Hmm, well, it had been over a year since he’d completed the Miami Beach condos, but everyone knew the Florida real-estate market was in the toilet. His strategy was simply to wait it out and have a good time while doing it. “I’ll be ready when the market turns around.”
“You have the luxury of waiting. Most people don’t, Jeb. You squander your time.”
“I don’t see things that way.”
“I do and I just don’t think this relationship is working. We’re too different.”
That comment had smacked him upside the head. “I can change.”

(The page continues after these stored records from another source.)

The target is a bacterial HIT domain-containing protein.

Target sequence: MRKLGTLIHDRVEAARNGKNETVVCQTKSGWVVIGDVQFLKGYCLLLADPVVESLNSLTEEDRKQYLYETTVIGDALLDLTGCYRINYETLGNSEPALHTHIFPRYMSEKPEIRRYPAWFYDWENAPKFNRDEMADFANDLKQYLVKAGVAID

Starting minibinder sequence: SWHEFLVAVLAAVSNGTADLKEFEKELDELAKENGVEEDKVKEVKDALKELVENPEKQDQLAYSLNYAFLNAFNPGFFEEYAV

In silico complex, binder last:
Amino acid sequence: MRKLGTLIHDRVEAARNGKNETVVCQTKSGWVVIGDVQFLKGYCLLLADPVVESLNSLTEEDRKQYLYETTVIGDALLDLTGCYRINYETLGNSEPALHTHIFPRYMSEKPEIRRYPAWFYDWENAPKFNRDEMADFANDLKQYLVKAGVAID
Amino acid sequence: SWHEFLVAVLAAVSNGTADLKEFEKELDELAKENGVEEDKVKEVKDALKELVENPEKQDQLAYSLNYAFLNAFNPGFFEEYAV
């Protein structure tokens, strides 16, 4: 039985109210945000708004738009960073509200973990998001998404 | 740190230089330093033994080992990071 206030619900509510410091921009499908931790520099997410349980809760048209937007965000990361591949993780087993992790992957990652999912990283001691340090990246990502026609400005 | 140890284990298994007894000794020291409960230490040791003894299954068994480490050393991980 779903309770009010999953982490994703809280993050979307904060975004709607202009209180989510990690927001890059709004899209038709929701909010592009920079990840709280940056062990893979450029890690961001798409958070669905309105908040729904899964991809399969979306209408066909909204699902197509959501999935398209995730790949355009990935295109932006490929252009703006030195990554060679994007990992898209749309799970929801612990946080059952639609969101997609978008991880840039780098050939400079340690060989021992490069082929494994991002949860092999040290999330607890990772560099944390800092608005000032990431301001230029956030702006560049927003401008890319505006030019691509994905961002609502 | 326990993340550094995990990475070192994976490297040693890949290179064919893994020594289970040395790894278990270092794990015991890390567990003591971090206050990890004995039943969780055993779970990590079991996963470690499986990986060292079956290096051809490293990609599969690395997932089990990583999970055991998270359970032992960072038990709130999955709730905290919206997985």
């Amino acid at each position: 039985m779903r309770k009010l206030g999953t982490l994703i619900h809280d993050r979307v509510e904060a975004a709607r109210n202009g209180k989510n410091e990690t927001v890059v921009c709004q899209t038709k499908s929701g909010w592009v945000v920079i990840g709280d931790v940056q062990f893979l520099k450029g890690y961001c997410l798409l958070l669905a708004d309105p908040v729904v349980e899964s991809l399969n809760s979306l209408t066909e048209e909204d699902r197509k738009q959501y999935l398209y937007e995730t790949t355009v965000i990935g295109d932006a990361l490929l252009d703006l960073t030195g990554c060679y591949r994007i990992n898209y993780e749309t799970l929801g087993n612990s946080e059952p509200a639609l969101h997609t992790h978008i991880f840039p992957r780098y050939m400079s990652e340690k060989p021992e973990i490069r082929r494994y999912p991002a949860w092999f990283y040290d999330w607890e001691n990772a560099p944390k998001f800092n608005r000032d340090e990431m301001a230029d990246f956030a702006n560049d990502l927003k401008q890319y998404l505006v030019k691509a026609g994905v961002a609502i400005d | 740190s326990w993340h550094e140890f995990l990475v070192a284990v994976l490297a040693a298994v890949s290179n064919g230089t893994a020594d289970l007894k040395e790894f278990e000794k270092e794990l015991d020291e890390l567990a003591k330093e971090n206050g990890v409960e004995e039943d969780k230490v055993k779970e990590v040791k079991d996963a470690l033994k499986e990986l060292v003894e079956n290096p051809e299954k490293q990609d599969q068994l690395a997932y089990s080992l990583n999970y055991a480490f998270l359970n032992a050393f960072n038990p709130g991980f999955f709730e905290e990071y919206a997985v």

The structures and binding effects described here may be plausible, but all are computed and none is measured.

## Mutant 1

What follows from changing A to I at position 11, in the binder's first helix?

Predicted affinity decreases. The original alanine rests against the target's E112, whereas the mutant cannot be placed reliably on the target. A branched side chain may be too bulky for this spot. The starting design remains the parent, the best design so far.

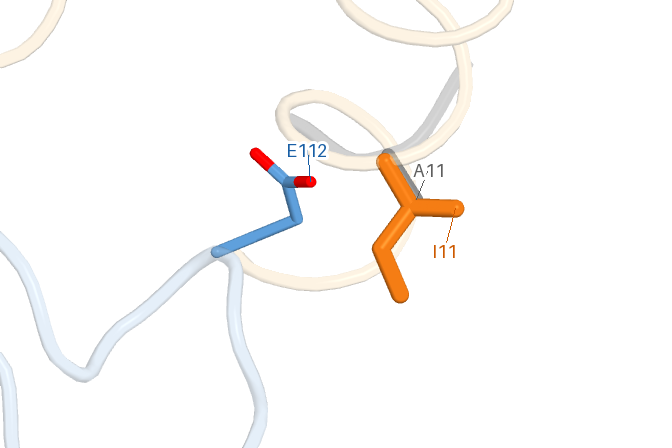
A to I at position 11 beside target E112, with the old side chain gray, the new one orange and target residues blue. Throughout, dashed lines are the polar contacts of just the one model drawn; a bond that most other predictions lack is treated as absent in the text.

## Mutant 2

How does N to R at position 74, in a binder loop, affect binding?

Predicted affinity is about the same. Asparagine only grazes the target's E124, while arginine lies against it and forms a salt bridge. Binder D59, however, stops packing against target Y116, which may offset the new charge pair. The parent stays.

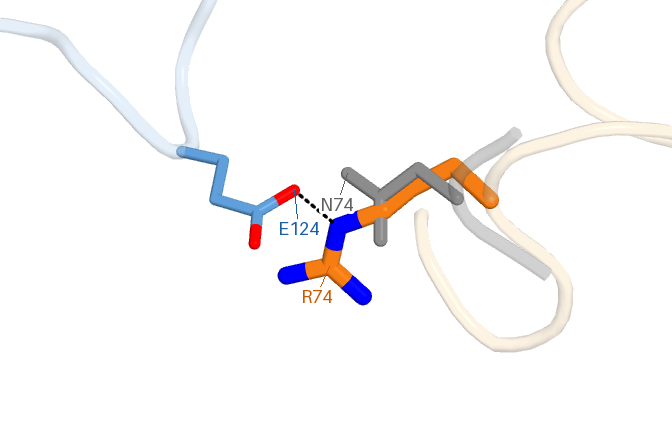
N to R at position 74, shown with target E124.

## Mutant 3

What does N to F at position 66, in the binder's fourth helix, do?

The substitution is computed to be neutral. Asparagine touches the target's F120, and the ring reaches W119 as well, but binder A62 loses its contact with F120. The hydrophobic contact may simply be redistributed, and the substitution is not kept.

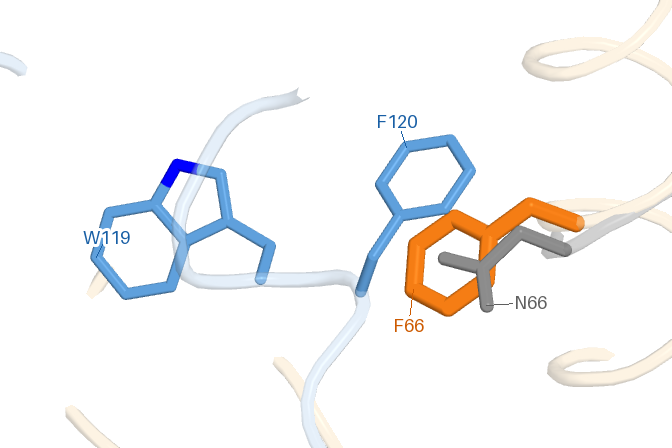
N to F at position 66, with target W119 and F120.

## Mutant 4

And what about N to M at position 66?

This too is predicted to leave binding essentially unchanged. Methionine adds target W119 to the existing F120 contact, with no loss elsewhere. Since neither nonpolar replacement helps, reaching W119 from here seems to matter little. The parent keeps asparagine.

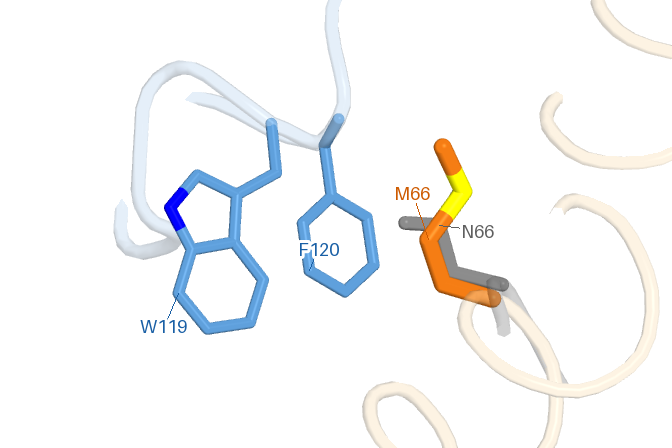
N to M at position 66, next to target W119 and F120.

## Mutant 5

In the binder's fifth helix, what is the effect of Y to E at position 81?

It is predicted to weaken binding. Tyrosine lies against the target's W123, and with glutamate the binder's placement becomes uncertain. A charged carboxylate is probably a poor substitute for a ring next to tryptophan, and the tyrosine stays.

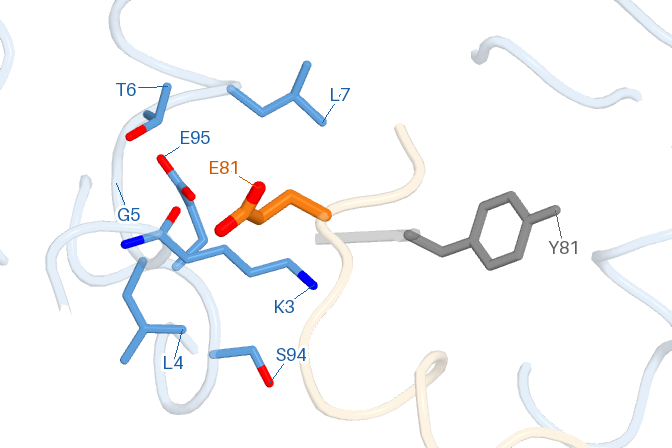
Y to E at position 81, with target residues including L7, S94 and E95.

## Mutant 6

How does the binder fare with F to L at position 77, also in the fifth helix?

“Seriously? You come from money. It’s all you’ve ever known. You don’t really have to work. You’re a playboy at heart. I mean, c’mon, just look at the name of your yacht. Feelin’ Nauti. You summed yourself up quite neatly.”
“But don’t we have a lot of fun together?” he’d wheedled.
“Yes, that’s precisely the problem. All we do is have fun together.”
“What’s wrong with that?” he’d asked, puzzled.